Found in 1 providers: grok
1 source checked
Holding tightly to possessions, positions, relationships, or outcomes sets you up for loss, because everything eventually changes or disappears. The wise person enjoys what comes without gripping it, so when circumstances shift there is nothing to be torn away. You cannot lose what you never claimed as yours. Non-attachment is not coldness or withdrawal; it is a flexible stance toward life that prevents suffering when things inevitably move on.
Laozi taught wu wei, effortless action, and saw clinging as the root of frustration. Legend says he served as an archivist in the Zhou court, then walked away from position and status when he saw the dynasty declining, writing the Tao Te Ching at a border pass before vanishing west. That act embodied his own lesson: by holding nothing, including his career and fame, he left freely and lost nothing he valued.

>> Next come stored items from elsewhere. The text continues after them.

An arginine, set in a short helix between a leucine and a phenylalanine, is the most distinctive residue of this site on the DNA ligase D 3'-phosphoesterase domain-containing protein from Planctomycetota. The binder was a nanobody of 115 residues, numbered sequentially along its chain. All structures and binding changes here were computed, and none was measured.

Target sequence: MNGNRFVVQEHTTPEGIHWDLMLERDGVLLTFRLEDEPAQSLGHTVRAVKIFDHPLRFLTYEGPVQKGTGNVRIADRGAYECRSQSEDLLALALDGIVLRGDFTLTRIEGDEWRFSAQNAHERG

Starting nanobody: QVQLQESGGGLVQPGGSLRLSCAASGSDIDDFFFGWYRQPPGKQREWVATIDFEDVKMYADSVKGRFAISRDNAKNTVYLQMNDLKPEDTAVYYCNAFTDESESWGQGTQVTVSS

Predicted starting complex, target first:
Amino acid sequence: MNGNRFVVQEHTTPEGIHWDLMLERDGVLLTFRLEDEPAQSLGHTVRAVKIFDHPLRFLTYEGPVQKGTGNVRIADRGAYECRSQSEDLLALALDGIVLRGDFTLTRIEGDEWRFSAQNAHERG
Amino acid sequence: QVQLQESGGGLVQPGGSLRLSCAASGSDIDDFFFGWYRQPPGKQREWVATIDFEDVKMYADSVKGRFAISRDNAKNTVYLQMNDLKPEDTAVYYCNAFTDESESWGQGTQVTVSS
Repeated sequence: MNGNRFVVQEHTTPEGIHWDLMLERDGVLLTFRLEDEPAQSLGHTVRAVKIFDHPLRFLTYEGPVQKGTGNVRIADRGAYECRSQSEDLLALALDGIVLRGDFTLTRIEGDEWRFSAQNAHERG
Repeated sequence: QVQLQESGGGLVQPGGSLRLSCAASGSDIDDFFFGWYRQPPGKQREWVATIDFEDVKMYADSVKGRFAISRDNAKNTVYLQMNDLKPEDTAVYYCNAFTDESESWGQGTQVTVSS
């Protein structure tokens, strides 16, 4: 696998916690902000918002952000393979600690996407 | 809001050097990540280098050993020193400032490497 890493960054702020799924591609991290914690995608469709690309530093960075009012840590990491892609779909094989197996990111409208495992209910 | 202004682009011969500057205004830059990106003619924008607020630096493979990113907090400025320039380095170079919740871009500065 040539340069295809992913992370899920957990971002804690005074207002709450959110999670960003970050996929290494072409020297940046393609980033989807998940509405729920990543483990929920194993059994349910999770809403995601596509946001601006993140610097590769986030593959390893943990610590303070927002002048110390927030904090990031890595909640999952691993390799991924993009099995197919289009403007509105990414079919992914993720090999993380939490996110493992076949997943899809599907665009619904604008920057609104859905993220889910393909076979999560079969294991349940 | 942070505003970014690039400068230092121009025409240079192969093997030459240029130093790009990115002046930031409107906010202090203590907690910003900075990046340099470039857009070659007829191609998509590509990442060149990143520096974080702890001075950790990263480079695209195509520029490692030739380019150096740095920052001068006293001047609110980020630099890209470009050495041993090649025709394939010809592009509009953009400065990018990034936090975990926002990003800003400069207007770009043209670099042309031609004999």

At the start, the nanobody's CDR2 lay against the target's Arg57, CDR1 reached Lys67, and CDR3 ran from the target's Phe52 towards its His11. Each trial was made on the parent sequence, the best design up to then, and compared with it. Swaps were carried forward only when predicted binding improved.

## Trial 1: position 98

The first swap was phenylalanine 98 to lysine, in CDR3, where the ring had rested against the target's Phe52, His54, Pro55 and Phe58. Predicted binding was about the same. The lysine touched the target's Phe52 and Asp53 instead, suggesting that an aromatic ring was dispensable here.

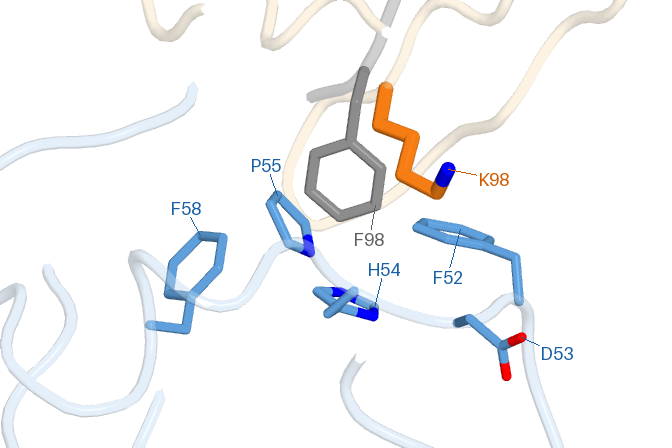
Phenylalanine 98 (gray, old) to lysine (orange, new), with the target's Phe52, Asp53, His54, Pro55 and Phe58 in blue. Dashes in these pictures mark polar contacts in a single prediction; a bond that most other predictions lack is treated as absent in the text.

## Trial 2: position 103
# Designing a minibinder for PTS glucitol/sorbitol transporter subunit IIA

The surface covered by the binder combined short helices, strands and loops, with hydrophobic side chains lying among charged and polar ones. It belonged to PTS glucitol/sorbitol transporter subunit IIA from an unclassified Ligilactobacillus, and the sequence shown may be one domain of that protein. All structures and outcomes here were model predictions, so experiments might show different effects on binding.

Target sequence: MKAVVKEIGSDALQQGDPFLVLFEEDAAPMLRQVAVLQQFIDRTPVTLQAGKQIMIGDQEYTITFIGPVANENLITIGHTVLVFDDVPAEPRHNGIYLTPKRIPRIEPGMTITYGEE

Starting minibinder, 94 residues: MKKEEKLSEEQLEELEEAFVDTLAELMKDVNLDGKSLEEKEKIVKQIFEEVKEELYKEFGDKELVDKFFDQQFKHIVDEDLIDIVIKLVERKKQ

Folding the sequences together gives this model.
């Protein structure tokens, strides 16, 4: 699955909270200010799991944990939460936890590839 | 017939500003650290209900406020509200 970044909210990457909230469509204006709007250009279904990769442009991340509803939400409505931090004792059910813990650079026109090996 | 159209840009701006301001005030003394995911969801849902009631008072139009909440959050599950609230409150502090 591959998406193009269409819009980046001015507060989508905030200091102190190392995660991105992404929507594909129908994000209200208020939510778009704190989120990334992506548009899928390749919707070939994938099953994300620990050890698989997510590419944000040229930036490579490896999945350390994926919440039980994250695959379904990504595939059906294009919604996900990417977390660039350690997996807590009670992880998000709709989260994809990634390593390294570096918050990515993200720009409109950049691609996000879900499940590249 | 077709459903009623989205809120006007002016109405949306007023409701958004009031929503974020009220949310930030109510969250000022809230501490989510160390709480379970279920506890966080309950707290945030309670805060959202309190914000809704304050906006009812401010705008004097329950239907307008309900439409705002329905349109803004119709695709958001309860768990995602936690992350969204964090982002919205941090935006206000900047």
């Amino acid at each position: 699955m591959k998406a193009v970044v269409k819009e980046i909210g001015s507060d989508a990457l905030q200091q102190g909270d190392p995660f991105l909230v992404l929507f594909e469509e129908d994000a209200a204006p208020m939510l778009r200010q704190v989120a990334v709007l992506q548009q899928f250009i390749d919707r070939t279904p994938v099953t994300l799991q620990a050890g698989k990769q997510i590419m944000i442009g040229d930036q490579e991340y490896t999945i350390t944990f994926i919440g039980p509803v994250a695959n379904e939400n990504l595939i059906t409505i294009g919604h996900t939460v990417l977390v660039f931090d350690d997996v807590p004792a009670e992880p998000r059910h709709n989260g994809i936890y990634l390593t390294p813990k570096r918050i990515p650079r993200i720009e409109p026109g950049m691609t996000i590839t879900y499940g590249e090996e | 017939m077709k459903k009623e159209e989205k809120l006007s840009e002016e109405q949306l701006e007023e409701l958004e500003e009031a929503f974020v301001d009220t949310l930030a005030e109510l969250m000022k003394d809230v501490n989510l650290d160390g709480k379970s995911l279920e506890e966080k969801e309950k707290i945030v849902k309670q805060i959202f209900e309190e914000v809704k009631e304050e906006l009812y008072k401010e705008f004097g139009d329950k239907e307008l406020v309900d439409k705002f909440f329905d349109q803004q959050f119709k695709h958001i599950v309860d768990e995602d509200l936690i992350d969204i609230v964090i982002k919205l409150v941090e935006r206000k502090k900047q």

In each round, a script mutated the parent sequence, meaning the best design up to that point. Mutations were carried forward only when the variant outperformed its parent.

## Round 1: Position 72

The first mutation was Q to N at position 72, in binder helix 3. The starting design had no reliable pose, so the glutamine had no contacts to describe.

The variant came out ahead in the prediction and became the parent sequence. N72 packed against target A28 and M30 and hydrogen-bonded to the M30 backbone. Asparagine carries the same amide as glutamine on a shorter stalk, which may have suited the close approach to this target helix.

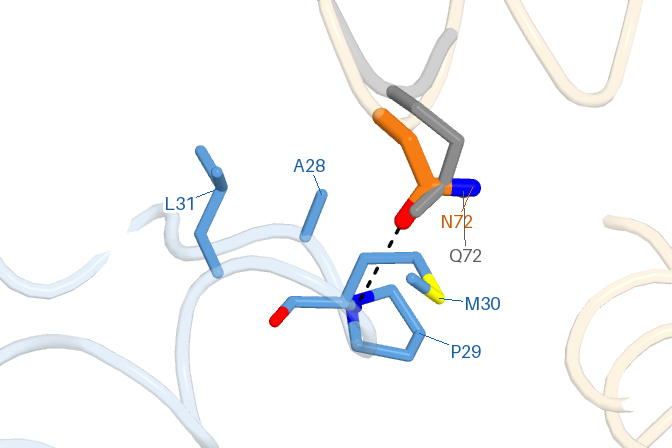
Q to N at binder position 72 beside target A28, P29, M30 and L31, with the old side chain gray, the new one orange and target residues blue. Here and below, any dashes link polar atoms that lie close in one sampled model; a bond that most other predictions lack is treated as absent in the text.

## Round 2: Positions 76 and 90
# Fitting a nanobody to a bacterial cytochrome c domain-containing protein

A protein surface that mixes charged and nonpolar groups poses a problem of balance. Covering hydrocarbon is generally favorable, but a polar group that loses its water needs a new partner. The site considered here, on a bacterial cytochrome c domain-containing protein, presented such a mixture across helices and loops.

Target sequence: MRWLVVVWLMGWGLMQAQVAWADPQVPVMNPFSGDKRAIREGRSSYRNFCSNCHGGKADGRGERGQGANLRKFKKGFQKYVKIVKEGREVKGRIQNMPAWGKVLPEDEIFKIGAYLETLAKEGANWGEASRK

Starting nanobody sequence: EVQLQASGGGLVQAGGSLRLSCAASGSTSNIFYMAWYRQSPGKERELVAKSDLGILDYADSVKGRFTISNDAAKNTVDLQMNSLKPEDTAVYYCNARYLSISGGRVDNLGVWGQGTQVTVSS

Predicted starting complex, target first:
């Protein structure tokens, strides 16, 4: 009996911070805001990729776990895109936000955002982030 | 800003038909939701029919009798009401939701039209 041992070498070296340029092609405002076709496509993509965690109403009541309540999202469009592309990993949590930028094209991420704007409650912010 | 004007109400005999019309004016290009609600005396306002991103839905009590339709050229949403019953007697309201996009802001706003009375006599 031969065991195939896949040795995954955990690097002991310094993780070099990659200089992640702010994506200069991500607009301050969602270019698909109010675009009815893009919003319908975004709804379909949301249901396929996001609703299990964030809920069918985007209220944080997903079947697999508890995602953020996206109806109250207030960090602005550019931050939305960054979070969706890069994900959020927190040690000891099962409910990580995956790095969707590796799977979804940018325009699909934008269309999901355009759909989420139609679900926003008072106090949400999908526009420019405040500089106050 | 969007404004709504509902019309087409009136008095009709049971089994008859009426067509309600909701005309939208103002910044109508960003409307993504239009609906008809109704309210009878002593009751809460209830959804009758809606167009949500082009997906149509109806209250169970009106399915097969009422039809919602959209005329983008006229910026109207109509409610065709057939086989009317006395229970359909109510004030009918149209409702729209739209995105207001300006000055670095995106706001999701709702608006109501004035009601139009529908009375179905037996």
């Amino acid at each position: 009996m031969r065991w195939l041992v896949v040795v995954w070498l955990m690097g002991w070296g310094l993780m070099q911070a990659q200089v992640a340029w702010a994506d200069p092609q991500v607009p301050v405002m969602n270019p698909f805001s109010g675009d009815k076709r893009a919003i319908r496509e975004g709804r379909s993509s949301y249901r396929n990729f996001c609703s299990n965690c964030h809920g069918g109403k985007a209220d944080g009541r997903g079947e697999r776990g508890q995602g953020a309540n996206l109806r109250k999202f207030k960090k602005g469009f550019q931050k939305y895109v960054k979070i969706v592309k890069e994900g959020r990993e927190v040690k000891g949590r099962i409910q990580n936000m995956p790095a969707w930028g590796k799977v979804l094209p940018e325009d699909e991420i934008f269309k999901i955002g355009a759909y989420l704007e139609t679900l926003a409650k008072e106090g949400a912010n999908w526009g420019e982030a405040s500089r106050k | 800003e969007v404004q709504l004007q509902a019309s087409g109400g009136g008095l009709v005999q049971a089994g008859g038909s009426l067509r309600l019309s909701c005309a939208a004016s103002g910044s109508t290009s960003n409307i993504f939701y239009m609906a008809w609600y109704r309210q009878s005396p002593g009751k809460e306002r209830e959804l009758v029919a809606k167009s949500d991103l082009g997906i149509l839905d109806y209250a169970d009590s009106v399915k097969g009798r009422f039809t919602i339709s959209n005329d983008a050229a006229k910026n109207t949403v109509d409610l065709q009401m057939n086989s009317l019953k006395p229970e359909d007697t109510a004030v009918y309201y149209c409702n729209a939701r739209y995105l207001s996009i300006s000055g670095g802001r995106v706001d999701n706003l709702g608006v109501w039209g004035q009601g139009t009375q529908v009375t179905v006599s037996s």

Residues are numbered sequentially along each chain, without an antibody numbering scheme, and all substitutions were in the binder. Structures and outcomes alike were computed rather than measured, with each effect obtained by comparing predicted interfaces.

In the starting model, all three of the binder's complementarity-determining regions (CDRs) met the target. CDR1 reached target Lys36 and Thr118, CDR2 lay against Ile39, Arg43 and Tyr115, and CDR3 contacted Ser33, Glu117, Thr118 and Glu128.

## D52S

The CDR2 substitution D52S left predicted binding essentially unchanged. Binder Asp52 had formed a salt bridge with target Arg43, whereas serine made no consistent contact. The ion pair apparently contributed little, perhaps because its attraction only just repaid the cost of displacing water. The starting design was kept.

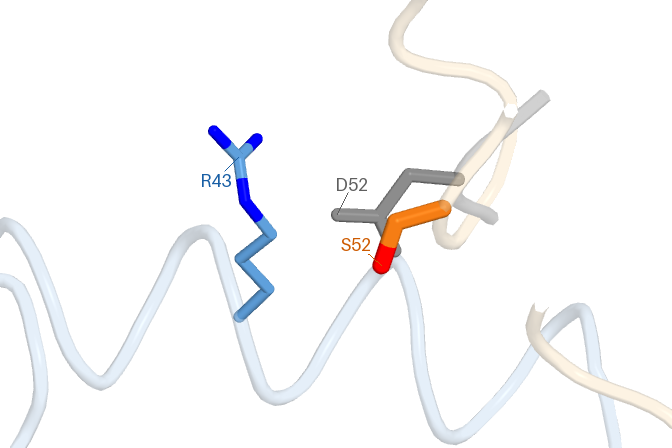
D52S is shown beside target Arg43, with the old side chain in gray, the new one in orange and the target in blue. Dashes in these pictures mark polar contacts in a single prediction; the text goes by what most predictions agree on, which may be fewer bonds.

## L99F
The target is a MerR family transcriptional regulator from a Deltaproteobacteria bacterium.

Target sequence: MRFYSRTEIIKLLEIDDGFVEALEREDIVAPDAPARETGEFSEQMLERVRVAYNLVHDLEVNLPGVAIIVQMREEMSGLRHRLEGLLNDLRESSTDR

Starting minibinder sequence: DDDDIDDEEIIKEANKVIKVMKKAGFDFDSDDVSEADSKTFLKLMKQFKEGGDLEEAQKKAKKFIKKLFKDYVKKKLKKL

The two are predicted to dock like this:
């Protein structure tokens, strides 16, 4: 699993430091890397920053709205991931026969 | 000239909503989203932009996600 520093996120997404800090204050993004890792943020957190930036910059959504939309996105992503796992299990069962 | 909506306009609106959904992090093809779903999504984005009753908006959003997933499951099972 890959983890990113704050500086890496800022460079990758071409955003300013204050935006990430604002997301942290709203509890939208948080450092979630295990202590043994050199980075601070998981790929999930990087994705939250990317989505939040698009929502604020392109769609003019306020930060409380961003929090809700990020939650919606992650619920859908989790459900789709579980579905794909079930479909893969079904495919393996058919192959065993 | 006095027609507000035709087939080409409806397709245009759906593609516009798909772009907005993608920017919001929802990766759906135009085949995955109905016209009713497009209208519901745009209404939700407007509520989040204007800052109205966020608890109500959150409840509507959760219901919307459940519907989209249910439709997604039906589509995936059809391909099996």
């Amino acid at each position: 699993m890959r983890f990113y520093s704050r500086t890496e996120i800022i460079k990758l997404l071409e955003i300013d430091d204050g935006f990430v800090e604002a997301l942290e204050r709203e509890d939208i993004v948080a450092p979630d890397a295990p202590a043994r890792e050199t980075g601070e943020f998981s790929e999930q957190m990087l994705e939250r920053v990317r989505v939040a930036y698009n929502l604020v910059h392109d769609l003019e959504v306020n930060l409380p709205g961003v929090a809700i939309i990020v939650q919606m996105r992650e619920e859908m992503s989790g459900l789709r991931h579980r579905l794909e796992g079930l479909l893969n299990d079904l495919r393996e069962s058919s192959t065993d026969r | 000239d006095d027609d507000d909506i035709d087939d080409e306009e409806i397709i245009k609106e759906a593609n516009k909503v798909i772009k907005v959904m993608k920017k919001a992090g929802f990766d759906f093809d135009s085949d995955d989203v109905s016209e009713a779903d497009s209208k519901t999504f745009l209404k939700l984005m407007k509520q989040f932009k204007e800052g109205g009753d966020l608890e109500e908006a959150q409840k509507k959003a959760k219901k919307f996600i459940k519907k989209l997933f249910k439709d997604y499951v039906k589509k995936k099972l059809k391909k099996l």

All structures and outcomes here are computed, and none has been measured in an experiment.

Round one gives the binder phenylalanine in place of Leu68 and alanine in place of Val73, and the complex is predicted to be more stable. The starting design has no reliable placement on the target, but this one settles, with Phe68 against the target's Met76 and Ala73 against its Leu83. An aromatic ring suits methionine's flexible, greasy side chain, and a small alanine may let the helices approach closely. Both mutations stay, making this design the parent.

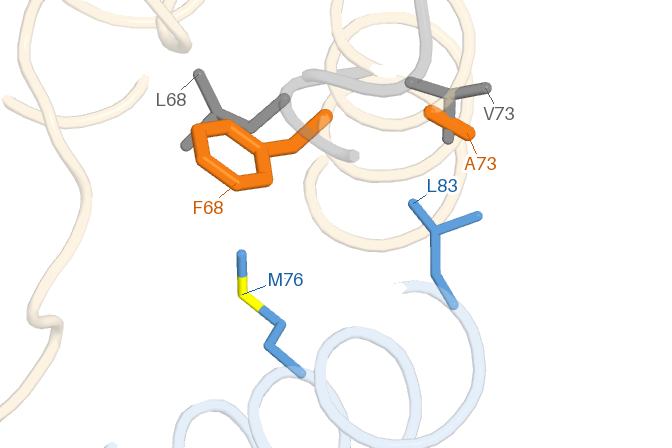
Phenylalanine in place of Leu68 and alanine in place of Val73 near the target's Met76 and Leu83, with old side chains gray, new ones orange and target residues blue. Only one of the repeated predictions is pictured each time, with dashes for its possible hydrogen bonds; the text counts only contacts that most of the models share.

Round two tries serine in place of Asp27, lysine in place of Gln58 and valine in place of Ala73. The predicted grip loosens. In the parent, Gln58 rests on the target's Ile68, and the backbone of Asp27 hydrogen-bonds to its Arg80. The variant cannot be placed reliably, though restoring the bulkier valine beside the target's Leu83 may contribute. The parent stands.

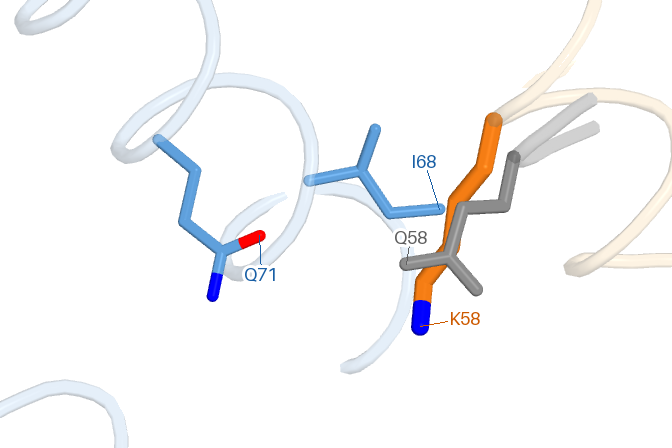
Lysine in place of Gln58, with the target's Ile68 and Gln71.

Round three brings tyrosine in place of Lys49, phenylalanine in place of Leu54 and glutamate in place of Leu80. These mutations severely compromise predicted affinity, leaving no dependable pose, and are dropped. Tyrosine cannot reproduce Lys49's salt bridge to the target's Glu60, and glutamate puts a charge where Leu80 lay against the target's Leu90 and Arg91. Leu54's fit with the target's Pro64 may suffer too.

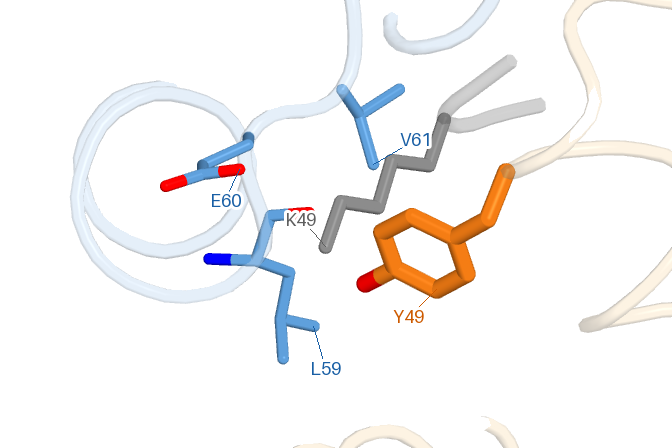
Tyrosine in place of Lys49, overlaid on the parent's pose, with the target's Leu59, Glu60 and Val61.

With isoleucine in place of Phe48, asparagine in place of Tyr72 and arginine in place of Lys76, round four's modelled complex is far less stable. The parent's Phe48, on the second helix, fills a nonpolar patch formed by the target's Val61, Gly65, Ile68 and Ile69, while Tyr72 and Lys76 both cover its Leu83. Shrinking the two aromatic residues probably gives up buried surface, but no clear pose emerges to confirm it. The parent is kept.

Laozi lived during the late Zhou period, around the 6th century BCE, as centralized authority crumbled and warring states jockeyed for territory, wealth, and noble rank. Officials clung to posts that vanished overnight; families lost estates to conquest. Against this churn, rival schools like early Confucianism preached duty and proper roles, while Laozi's circle argued the opposite: grasping at rank and possessions in such an unstable age guaranteed grief, so release was survival.
AI-generated insights based on extensive research and information for context. Factual errors? Email [email protected].